## Task statement:
Make a verbatim copy of the entries below; pictures stay out.

************

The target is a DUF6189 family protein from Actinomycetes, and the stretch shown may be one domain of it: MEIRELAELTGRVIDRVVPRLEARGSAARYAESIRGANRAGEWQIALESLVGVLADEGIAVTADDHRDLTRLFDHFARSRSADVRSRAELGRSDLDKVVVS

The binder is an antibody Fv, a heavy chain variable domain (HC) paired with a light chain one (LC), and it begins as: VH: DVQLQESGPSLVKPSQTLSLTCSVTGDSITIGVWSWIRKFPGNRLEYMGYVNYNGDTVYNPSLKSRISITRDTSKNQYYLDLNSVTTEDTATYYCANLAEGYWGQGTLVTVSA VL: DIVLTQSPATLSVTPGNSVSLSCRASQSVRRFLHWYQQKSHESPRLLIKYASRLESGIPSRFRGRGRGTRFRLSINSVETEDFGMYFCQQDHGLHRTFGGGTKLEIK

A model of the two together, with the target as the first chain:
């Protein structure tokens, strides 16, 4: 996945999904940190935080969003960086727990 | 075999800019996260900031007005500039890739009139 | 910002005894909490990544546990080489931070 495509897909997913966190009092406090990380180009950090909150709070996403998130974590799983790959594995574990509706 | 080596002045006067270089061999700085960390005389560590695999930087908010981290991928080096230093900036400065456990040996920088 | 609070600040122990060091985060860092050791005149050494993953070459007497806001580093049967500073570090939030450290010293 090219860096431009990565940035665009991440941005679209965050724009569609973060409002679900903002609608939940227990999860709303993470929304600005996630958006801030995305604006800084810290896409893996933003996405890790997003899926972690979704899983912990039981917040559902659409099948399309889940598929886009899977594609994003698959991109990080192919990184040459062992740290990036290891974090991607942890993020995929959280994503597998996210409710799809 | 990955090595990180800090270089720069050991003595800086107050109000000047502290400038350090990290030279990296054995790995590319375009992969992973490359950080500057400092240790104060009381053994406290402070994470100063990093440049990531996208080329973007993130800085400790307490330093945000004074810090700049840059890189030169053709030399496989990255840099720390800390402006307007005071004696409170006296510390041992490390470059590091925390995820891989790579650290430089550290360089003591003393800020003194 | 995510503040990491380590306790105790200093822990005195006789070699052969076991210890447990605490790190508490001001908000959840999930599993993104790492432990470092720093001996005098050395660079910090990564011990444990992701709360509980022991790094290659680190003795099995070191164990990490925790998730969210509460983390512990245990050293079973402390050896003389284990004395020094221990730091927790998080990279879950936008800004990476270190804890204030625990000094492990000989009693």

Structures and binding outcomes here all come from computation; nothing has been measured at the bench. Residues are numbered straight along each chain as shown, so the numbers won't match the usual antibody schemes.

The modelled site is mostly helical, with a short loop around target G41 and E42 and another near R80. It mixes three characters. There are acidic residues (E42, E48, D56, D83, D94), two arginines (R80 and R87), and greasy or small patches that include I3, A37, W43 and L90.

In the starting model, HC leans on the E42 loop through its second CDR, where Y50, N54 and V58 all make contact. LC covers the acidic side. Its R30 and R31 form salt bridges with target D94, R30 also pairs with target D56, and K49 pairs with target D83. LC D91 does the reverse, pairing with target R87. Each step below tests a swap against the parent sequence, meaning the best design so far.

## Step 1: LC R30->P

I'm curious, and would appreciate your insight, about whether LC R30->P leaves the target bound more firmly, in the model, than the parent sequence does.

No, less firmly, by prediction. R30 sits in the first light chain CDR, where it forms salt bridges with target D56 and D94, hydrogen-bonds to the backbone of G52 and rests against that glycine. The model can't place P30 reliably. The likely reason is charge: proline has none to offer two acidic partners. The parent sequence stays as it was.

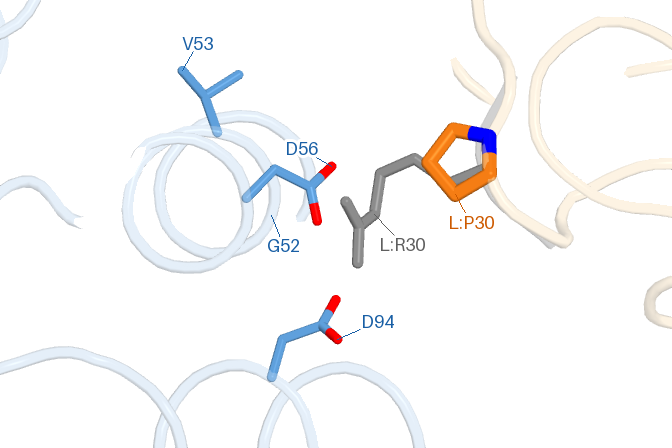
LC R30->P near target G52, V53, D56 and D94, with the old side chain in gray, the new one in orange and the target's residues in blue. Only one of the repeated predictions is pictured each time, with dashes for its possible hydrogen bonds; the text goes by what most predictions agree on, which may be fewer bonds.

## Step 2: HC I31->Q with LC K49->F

************

## Expected answer:
The target is a DUF6189 family protein from Actinomycetes, and the stretch shown may be one domain of it: MEIRELAELTGRVIDRVVPRLEARGSAARYAESIRGANRAGEWQIALESLVGVLADEGIAVTADDHRDLTRLFDHFARSRSADVRSRAELGRSDLDKVVVS

The binder is an antibody Fv, a heavy chain variable domain (HC) paired with a light chain one (LC), and it begins as: VH: DVQLQESGPSLVKPSQTLSLTCSVTGDSITIGVWSWIRKFPGNRLEYMGYVNYNGDTVYNPSLKSRISITRDTSKNQYYLDLNSVTTEDTATYYCANLAEGYWGQGTLVTVSA VL: DIVLTQSPATLSVTPGNSVSLSCRASQSVRRFLHWYQQKSHESPRLLIKYASRLESGIPSRFRGRGRGTRFRLSINSVETEDFGMYFCQQDHGLHRTFGGGTKLEIK

A model of the two together, with the target as the first chain:
């Protein structure tokens, strides 16, 4: 996945999904940190935080969003960086727990 | 075999800019996260900031007005500039890739009139 | 910002005894909490990544546990080489931070 495509897909997913966190009092406090990380180009950090909150709070996403998130974590799983790959594995574990509706 | 080596002045006067270089061999700085960390005389560590695999930087908010981290991928080096230093900036400065456990040996920088 | 609070600040122990060091985060860092050791005149050494993953070459007497806001580093049967500073570090939030450290010293 090219860096431009990565940035665009991440941005679209965050724009569609973060409002679900903002609608939940227990999860709303993470929304600005996630958006801030995305604006800084810290896409893996933003996405890790997003899926972690979704899983912990039981917040559902659409099948399309889940598929886009899977594609994003698959991109990080192919990184040459062992740290990036290891974090991607942890993020995929959280994503597998996210409710799809 | 990955090595990180800090270089720069050991003595800086107050109000000047502290400038350090990290030279990296054995790995590319375009992969992973490359950080500057400092240790104060009381053994406290402070994470100063990093440049990531996208080329973007993130800085400790307490330093945000004074810090700049840059890189030169053709030399496989990255840099720390800390402006307007005071004696409170006296510390041992490390470059590091925390995820891989790579650290430089550290360089003591003393800020003194 | 995510503040990491380590306790105790200093822990005195006789070699052969076991210890447990605490790190508490001001908000959840999930599993993104790492432990470092720093001996005098050395660079910090990564011990444990992701709360509980022991790094290659680190003795099995070191164990990490925790998730969210509460983390512990245990050293079973402390050896003389284990004395020094221990730091927790998080990279879950936008800004990476270190804890204030625990000094492990000989009693």

Structures and binding outcomes here all come from computation; nothing has been measured at the bench. Residues are numbered straight along each chain as shown, so the numbers won't match the usual antibody schemes.

The modelled site is mostly helical, with a short loop around target G41 and E42 and another near R80. It mixes three characters. There are acidic residues (E42, E48, D56, D83, D94), two arginines (R80 and R87), and greasy or small patches that include I3, A37, W43 and L90.

In the starting model, HC leans on the E42 loop through its second CDR, where Y50, N54 and V58 all make contact. LC covers the acidic side. Its R30 and R31 form salt bridges with target D94, R30 also pairs with target D56, and K49 pairs with target D83. LC D91 does the reverse, pairing with target R87. Each step below tests a swap against the parent sequence, meaning the best design so far.

## Step 1: LC R30->P

I'm curious, and would appreciate your insight, about whether LC R30->P leaves the target bound more firmly, in the model, than the parent sequence does.

No, less firmly, by prediction. R30 sits in the first light chain CDR, where it forms salt bridges with target D56 and D94, hydrogen-bonds to the backbone of G52 and rests against that glycine. The model can't place P30 reliably. The likely reason is charge: proline has none to offer two acidic partners. The parent sequence stays as it was.

LC R30->P near target G52, V53, D56 and D94, with the old side chain in gray, the new one in orange and the target's residues in blue. Only one of the repeated predictions is pictured each time, with dashes for its possible hydrogen bonds; the text goes by what most predictions agree on, which may be fewer bonds.

## Step 2: HC I31->Q with LC K49->F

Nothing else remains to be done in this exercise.